Human Reproduction, Vol 13, 927-935, Copyright © 1998 by Oxford University Press
J Smitz and R Cortvrindt
Conditioned media from single mouse ovarian follicles cultured from the
early preantral stage up to complete maturity were analysed for different
immunoreactive inhibin forms. The inhibin assays measured (i)
alpha-specific inhibin, as represented by a mix of 32 and and 57 kDa
inhibins, inhibin precursors, alpha-subunit and its precursors; (ii)
dimeric inhibin A; and (iii) dimeric inhibin B. The validity of these
assays for the measurement of mouse inhibin was established. All forms of
inhibin were secreted in culture media from the preantral follicle stage
onwards. Inhibin B was the most sensitive marker for proliferation of early
stage follicles, while inhibin A secretion became predominant at later
stages, when antral-like cavities were formed in granulosa cell masses.
Supplementation of standard culture medium with recombinant follicle
stimulating hormone appeared to be the predominant regulator of inhibin
secretion; addition of recombinant luteinizing hormone throughout the
culture period did not cause any major shifts in the expression of dimeric
inhibin or alpha-specific inhibin forms. In the absence of theca cells
during isolation and culture (as reflected by absence of oestrogen
secretion), follicles grew at a reduced rate, and produced lower inhibin
concentration in conditioned medium.
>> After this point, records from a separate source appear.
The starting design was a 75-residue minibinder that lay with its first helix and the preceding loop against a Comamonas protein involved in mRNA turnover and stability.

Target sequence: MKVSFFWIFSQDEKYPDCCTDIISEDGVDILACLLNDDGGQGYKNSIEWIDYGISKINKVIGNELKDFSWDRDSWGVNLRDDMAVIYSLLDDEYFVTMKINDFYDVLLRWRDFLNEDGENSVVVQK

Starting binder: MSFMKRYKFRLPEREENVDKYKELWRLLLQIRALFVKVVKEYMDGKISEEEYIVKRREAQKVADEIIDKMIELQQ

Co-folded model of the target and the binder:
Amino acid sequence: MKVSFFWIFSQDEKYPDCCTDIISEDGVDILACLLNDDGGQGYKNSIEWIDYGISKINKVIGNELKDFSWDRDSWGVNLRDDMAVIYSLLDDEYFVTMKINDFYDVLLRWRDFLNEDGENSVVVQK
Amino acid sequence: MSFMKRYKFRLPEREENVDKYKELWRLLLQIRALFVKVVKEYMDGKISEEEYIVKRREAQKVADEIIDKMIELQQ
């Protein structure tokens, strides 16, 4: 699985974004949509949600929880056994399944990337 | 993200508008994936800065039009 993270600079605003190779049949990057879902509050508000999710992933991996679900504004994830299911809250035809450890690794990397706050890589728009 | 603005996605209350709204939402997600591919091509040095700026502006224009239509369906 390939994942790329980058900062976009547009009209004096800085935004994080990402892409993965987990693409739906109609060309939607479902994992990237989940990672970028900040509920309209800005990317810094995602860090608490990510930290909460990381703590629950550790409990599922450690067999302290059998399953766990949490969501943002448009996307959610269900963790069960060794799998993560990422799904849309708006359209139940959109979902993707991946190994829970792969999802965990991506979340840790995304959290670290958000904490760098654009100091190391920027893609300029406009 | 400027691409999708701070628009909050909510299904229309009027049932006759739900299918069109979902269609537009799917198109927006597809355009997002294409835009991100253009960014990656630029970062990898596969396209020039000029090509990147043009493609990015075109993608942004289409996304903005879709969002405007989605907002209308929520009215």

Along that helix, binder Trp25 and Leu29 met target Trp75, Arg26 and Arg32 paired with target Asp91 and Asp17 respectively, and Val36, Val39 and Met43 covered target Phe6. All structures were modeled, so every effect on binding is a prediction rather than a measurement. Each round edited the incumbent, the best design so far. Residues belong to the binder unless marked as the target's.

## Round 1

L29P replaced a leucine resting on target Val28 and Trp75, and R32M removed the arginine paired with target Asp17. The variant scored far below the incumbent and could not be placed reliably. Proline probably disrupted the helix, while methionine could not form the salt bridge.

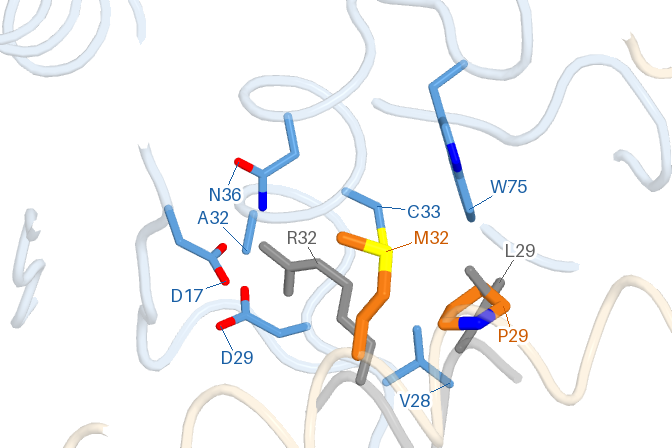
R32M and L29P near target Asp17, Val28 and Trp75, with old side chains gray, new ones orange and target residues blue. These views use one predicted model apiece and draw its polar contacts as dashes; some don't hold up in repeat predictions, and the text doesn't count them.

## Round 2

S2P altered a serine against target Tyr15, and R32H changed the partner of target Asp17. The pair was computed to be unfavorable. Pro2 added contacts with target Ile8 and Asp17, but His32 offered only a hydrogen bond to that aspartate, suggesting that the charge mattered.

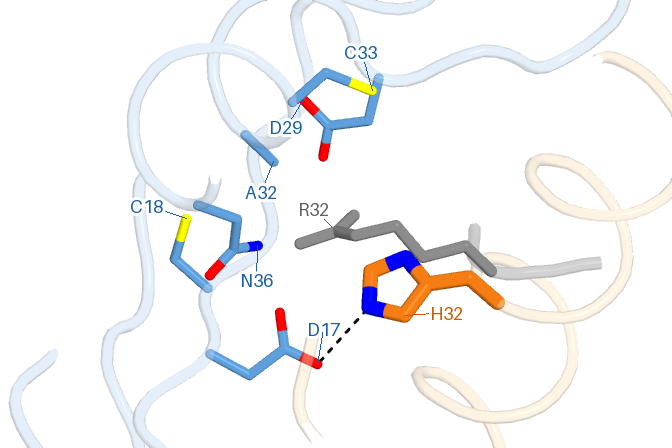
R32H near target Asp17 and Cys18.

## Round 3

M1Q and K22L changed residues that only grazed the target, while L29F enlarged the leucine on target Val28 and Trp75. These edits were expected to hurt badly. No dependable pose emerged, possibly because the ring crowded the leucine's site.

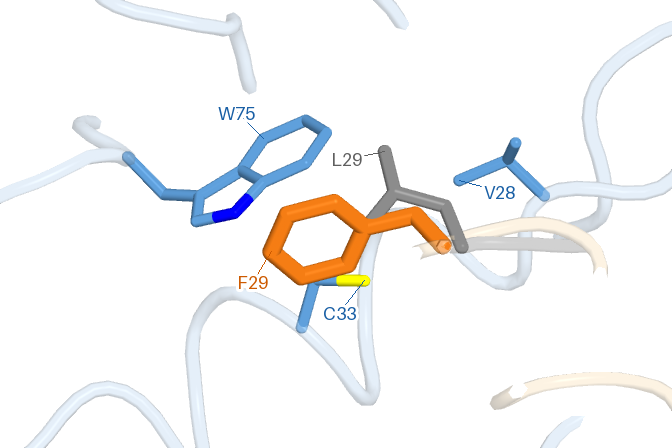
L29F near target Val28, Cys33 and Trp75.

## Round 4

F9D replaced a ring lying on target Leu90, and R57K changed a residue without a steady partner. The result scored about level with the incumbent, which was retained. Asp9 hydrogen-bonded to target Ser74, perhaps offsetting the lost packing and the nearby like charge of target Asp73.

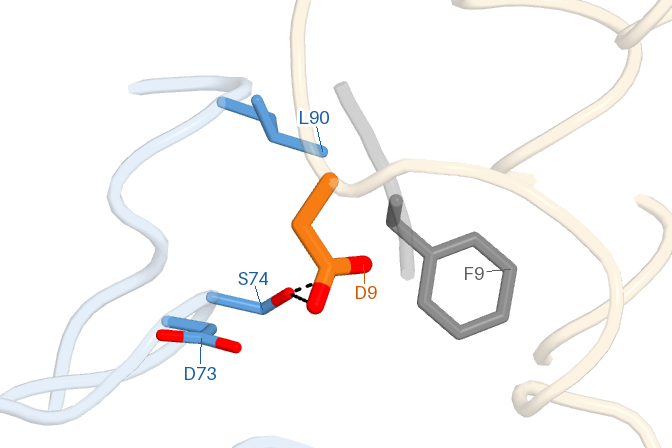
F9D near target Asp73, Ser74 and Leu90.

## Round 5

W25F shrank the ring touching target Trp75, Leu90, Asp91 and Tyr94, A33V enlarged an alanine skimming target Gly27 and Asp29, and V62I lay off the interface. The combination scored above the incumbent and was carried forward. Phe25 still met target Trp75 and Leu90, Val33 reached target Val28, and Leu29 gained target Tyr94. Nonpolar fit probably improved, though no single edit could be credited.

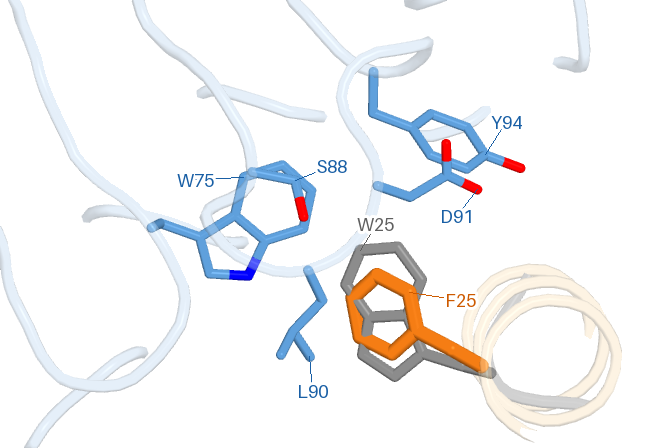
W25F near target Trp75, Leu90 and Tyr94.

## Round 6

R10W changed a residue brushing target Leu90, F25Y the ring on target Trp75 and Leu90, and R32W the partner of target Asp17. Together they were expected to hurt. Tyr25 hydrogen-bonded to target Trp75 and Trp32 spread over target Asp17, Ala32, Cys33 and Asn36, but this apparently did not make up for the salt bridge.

These data suggest (i) that monitoring
of dimeric inhibins can provide useful markers of the growth and
differentiation of cultured follicles and (ii) that dimeric inhibins A and
B are secreted at an earlier stage in vitro than in vivo.
ARTICLES
Inhibin A and B secretion in mouse preantral follicle culture
Centre for Reproductive Medicine, University Hospital and Medical School, Dutch-speaking Brussels Free University, Belgium.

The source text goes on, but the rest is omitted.